The badge said TAG. The engine was Porsche.
How it happened
Porsche's most successful Formula 1 involvement happened without a Porsche logo on a car. Between 1983 and 1987, Porsche supplied turbocharged V6 engines to McLaren under the TAG brand. The cars were McLaren MP4/2 chassis with engines built in Weissach. TAG was Techniques d'Avant Garde, a Saudi-owned holding company that owned a controlling stake in McLaren and paid for the engine development.
Ron Dennis ran McLaren. He had taken over the team in 1981 and was rebuilding it. The Cosworth DFV engine that had dominated F1 through the 1970s was no longer competitive against the new turbocharged engines being developed by Renault, Ferrari, and BMW. McLaren needed a turbo.
Dennis approached Porsche through TAG's Mansour Ojjeh. Porsche had no Formula 1 program of its own and no commercial interest in starting one. But the company would design and build a Formula 1 engine on contract. The result was a 1.5 liter twin-turbocharged V6, designated TAG TTE PO1 internally, developed under the technical direction of Hans Mezger.
The engine
The TAG-Porsche V6 was a 90-degree configuration with twin KKK turbochargers. The first running prototype produced approximately 600 horsepower. Race trim by 1984 produced approximately 750 horsepower at 11,500 rpm. Qualifying trim produced approximately 850 horsepower with higher boost pressure.
The engine was specifically tailored to the McLaren MP4/2 chassis designed by John Barnard. Barnard wanted a compact, narrow engine that would allow him to design a tightly-packaged chassis with optimized aerodynamics. The TAG-Porsche fit that requirement. The engine was approximately 130 millimeters narrower than the contemporary Renault and Ferrari turbo V6s.
The fuel economy of the engine was also significantly better than the competition. This mattered because Formula 1 in the mid-1980s had fuel-quantity restrictions. Each car was allowed only 220 liters of fuel per race, and the most powerful turbo engines of the era struggled to complete races within that allowance. The TAG-Porsche engine consistently could.
1984
The McLaren MP4/2 with the TAG-Porsche engine launched in 1984. Niki Lauda and Alain Prost drove. They won twelve of the season's sixteen races between them. Lauda won the World Drivers' Championship by half a point over Prost. McLaren won the World Constructors' Championship.
1985 and 1986
In 1985 Alain Prost won the Drivers' Championship. McLaren won the Constructors' Championship. The car was now established as the dominant package on the grid.
In 1986 Alain Prost won the Drivers' Championship again. McLaren finished second in the Constructors' standings to Williams-Honda. The Honda turbo engine that Williams was using had begun to match the TAG-Porsche on outright performance, and the development gap between teams was narrowing.
1987
For 1987 the McLaren chassis remained competitive but the TAG-Porsche engine was no longer the class of the field. Honda had advanced. Alain Prost finished fourth in the Drivers' Championship. McLaren finished second in the Constructors'.
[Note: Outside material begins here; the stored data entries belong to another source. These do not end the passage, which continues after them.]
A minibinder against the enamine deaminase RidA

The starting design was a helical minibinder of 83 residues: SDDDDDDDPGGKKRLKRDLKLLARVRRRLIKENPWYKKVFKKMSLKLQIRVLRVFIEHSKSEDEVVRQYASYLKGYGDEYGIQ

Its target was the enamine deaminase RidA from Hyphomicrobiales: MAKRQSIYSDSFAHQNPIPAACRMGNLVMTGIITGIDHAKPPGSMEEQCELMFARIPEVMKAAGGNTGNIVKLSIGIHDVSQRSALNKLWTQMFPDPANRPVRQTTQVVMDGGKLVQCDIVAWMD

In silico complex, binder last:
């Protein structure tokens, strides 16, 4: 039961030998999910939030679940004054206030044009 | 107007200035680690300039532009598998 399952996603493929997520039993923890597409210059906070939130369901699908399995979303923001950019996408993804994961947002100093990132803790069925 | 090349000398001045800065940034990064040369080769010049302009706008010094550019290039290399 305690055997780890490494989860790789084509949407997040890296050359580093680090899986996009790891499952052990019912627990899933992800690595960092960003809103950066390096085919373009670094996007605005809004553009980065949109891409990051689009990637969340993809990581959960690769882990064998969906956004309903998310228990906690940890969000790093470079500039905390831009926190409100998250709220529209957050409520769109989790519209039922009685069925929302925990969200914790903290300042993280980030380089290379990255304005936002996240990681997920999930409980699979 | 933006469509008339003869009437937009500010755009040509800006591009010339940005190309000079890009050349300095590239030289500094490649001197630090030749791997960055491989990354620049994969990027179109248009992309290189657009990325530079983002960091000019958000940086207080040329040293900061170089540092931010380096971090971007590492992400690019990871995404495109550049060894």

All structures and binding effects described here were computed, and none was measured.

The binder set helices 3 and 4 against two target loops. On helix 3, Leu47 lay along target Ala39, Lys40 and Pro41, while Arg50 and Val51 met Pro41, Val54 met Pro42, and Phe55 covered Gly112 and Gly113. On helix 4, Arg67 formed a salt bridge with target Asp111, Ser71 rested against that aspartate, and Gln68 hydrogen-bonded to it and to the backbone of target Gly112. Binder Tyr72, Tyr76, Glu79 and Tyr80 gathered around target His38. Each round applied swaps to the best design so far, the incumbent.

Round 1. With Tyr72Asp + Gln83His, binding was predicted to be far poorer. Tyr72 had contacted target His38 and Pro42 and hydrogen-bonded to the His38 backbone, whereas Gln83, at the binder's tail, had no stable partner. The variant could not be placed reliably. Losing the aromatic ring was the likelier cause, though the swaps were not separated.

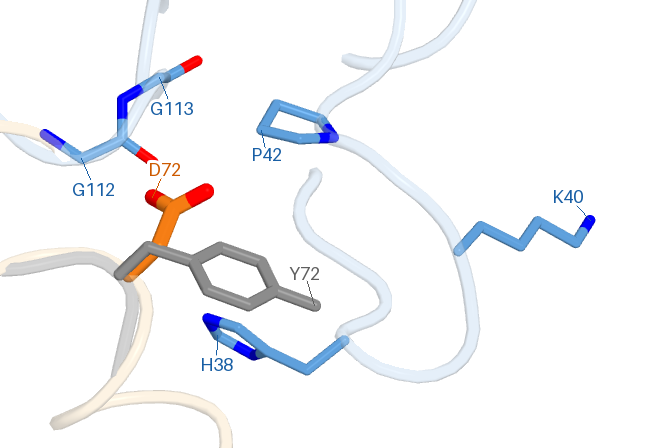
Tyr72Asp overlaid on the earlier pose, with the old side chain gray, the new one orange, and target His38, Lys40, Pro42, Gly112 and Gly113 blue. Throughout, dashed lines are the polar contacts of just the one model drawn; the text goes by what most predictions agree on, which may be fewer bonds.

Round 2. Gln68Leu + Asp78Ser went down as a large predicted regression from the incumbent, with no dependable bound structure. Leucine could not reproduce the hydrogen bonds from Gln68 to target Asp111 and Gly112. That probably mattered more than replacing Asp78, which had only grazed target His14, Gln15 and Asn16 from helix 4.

The contract with McLaren ended after the 1987 season. McLaren moved to Honda engines for 1988 and went on to dominate that era with Senna and Prost. Porsche moved on to Indycar (the Porsche-March-Cosworth program) and various racing efforts, but the brief Formula 1 collaboration with McLaren had ended.
Why the TAG name was used
Porsche AG did not want a Porsche-branded engine on a McLaren. The brand association of having Porsche power a competitor's championship car was awkward. Both companies had production sports cars in the market and competed for buyers in the same segment. TAG was a holding company without a competing product portfolio. Branding the engine as TAG-Porsche, with Porsche as a minority technical partner rather than the primary identity, kept the relationship cleaner.
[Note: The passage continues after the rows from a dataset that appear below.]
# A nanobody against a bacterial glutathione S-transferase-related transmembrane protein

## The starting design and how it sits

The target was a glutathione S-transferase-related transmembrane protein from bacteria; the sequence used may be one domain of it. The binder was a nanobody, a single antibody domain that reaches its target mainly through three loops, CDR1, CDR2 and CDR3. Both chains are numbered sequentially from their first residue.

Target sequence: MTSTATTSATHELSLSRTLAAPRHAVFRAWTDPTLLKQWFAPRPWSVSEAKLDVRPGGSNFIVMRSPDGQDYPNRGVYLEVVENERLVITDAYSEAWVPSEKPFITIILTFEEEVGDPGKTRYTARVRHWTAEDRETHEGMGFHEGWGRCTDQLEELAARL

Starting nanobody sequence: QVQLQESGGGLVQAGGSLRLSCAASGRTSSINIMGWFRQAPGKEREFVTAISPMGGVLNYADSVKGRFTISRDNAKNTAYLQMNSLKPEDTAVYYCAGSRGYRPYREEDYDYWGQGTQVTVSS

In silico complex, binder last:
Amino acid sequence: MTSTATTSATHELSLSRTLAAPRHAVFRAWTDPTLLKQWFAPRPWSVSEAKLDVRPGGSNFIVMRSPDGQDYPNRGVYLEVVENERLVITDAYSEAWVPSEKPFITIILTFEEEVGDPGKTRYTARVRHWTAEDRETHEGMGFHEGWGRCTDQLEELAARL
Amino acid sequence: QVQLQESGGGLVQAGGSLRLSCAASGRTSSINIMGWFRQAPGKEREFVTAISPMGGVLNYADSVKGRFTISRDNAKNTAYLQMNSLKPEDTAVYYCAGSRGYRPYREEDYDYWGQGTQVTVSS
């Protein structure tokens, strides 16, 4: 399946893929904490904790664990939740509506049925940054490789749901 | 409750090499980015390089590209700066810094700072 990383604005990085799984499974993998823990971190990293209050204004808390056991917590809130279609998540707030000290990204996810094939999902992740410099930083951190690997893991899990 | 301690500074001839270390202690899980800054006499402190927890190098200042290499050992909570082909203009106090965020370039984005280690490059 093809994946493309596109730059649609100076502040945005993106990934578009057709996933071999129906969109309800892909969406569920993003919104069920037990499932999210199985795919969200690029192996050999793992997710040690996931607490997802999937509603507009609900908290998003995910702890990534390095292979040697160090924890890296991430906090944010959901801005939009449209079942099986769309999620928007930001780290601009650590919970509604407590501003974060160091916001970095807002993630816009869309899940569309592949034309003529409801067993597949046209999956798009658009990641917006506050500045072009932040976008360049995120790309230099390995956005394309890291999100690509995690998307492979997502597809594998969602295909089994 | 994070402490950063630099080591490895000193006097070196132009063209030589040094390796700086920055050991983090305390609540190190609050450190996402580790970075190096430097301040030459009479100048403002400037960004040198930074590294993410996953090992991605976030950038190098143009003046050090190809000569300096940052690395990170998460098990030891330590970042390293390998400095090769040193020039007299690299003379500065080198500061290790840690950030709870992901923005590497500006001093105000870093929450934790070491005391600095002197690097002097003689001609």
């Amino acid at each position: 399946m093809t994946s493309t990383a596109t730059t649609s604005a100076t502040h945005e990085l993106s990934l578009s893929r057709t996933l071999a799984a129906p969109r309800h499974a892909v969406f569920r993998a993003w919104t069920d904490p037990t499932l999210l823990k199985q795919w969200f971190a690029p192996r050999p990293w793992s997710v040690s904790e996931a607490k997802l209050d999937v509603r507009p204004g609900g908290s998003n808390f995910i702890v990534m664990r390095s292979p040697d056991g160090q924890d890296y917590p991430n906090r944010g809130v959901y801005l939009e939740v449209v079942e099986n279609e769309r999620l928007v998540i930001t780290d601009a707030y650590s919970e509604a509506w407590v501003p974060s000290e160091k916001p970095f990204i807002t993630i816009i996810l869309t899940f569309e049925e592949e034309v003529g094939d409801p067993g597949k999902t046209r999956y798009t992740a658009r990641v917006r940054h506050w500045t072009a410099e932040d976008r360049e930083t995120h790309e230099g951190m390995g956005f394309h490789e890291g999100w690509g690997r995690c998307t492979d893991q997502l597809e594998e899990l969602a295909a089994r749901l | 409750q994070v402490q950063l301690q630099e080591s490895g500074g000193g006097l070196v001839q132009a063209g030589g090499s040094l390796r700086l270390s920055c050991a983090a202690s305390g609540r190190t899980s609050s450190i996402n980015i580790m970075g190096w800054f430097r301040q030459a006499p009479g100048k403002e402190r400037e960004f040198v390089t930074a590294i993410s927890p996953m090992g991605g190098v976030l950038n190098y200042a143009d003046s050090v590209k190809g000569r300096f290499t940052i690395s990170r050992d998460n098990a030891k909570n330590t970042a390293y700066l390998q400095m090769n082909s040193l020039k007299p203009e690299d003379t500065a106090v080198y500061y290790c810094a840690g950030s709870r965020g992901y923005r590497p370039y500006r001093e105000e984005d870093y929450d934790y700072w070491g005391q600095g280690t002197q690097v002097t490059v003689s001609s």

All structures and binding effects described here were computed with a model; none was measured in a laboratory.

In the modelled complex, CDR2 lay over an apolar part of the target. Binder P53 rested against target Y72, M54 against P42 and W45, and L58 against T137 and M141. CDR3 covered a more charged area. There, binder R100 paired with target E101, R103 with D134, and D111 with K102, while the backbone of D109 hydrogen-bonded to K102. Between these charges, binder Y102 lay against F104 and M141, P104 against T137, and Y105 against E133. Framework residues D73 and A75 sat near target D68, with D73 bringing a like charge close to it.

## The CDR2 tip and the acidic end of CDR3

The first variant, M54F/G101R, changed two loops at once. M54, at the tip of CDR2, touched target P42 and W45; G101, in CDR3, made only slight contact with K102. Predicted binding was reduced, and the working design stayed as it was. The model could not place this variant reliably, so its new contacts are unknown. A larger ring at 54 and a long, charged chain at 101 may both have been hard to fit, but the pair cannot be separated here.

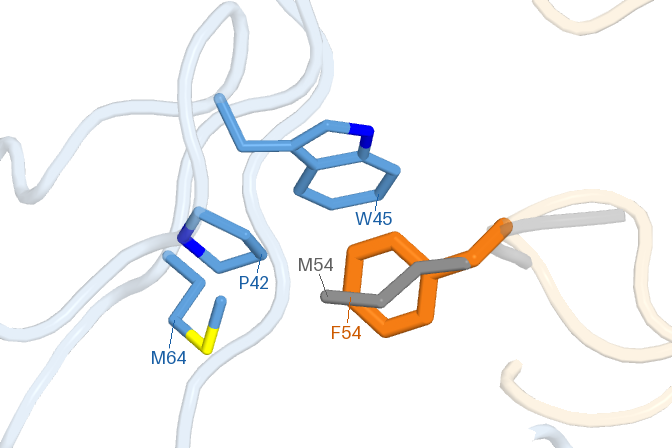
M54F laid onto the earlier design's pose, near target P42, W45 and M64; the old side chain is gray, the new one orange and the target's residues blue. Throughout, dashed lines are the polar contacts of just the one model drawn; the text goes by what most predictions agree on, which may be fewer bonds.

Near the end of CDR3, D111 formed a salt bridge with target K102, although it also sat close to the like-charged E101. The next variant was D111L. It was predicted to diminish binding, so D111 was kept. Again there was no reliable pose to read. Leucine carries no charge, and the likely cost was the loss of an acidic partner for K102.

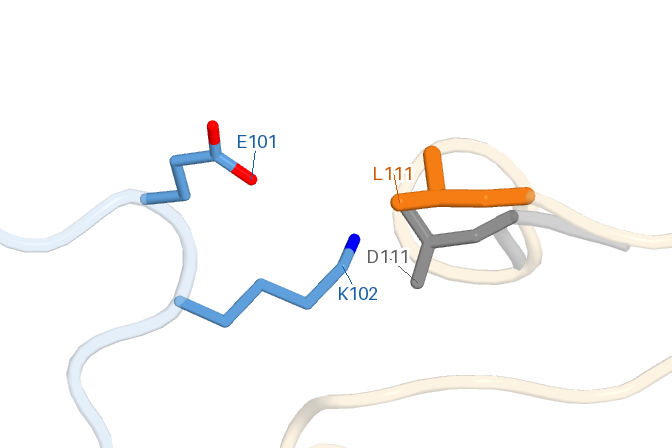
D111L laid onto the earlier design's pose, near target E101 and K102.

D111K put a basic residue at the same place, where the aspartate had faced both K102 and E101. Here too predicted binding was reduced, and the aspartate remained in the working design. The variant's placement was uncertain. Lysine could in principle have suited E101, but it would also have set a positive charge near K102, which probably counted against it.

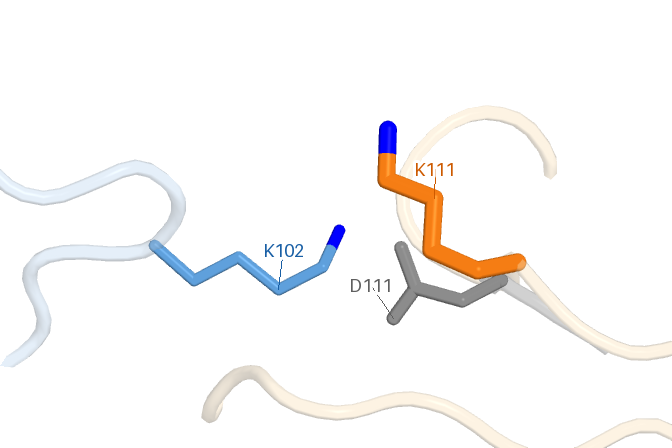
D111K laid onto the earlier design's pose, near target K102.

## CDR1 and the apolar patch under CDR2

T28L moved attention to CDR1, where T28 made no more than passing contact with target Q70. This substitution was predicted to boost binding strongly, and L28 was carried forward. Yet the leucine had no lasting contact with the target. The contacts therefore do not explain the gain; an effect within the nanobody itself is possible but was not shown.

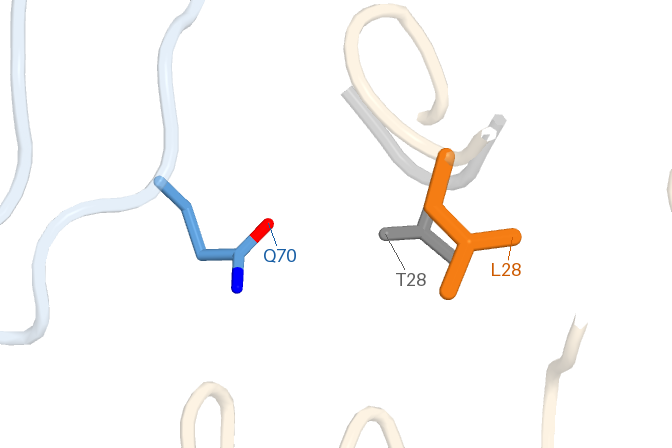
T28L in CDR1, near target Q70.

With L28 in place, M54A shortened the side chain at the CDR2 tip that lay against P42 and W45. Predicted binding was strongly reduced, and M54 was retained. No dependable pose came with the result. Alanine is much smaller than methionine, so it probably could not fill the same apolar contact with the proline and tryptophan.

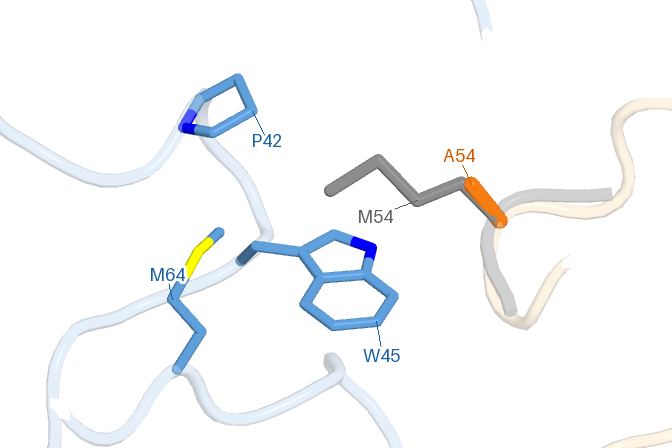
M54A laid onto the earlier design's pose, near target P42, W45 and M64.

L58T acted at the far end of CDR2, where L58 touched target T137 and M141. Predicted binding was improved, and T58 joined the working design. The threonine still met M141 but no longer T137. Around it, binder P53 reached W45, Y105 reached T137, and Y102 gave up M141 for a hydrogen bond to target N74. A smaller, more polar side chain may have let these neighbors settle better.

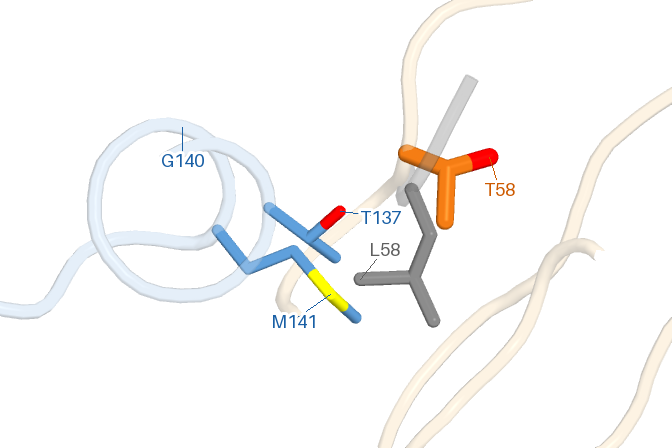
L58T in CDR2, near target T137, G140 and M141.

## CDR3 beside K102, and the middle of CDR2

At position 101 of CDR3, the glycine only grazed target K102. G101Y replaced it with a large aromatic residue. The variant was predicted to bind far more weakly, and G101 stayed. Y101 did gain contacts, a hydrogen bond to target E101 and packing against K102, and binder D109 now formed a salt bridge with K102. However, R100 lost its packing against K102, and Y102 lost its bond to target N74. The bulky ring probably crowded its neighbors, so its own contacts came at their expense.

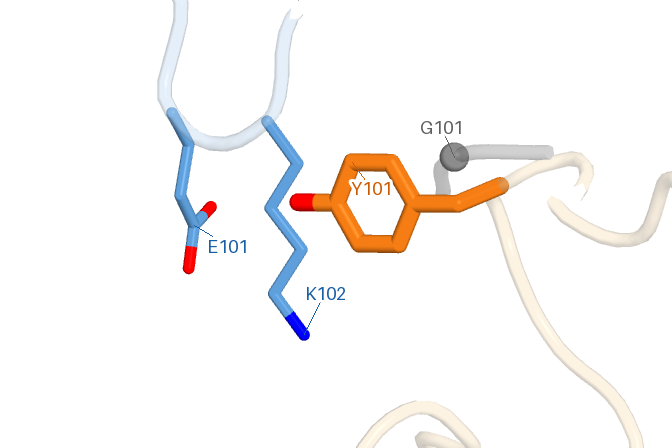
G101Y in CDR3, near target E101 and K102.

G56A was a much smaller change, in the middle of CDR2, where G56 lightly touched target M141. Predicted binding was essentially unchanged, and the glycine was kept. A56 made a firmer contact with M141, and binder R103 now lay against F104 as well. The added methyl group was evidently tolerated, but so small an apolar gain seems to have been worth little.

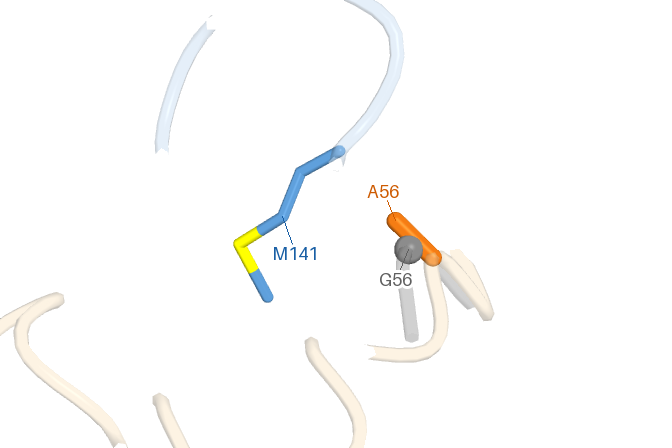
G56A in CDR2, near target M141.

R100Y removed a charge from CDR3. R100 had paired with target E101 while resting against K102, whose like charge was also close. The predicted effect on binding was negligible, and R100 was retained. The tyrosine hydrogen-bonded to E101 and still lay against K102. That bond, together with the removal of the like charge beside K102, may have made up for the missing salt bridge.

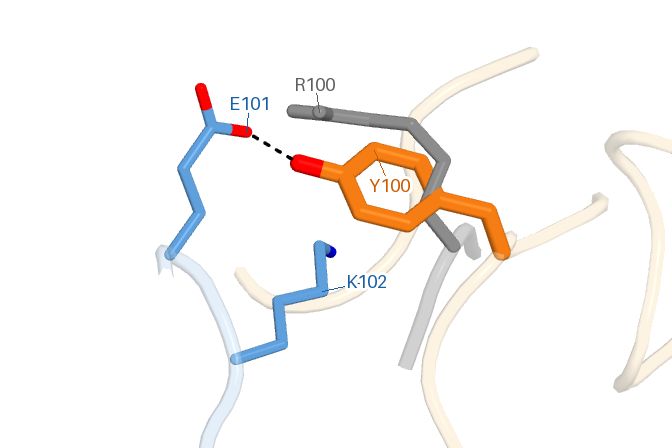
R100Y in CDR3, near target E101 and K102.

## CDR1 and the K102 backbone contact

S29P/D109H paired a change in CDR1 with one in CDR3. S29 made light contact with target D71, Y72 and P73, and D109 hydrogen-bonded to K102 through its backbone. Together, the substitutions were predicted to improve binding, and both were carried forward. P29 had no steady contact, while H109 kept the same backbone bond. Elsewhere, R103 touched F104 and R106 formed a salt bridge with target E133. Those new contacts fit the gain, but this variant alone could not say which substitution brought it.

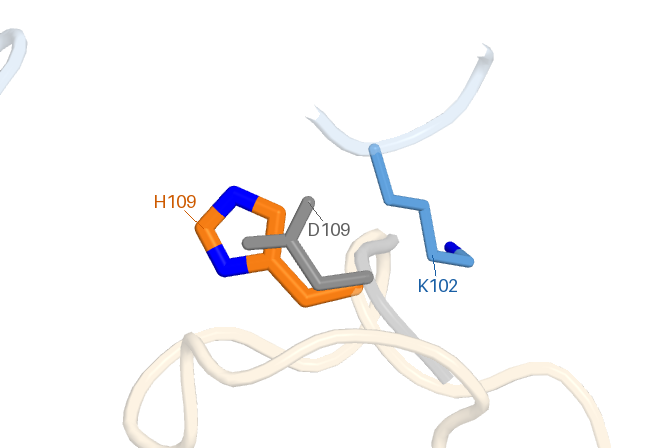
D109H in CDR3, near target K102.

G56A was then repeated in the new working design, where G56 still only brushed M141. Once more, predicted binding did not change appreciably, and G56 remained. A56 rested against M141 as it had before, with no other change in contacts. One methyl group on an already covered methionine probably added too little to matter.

This is why the average racing fan does not associate the 1984 to 1986 World Championships with Porsche. The car was a McLaren. The engine was a TAG. The Porsche connection was real but deliberately understated.
The legacy
The TAG-Porsche engine is considered one of the most successful Formula 1 power units of the turbo era. Three World Championships in three years is a record very few engine manufacturers ever match. The engineering work that went into the engine, particularly the fuel economy and thermal management approaches, fed directly into Porsche's parallel production engine development through the 1980s. Some of the same principles that made the TAG-Porsche V6 efficient went into the 944 Turbo and the contemporary 911 program.
The TAG-Porsche V6 chassis from the McLaren MP4/2 era now live in private collections and museums. The cars trade rarely. A 1984 Lauda Championship-winning chassis would likely bring north of $10 million if offered at auction, though none has been offered publicly in over a decade.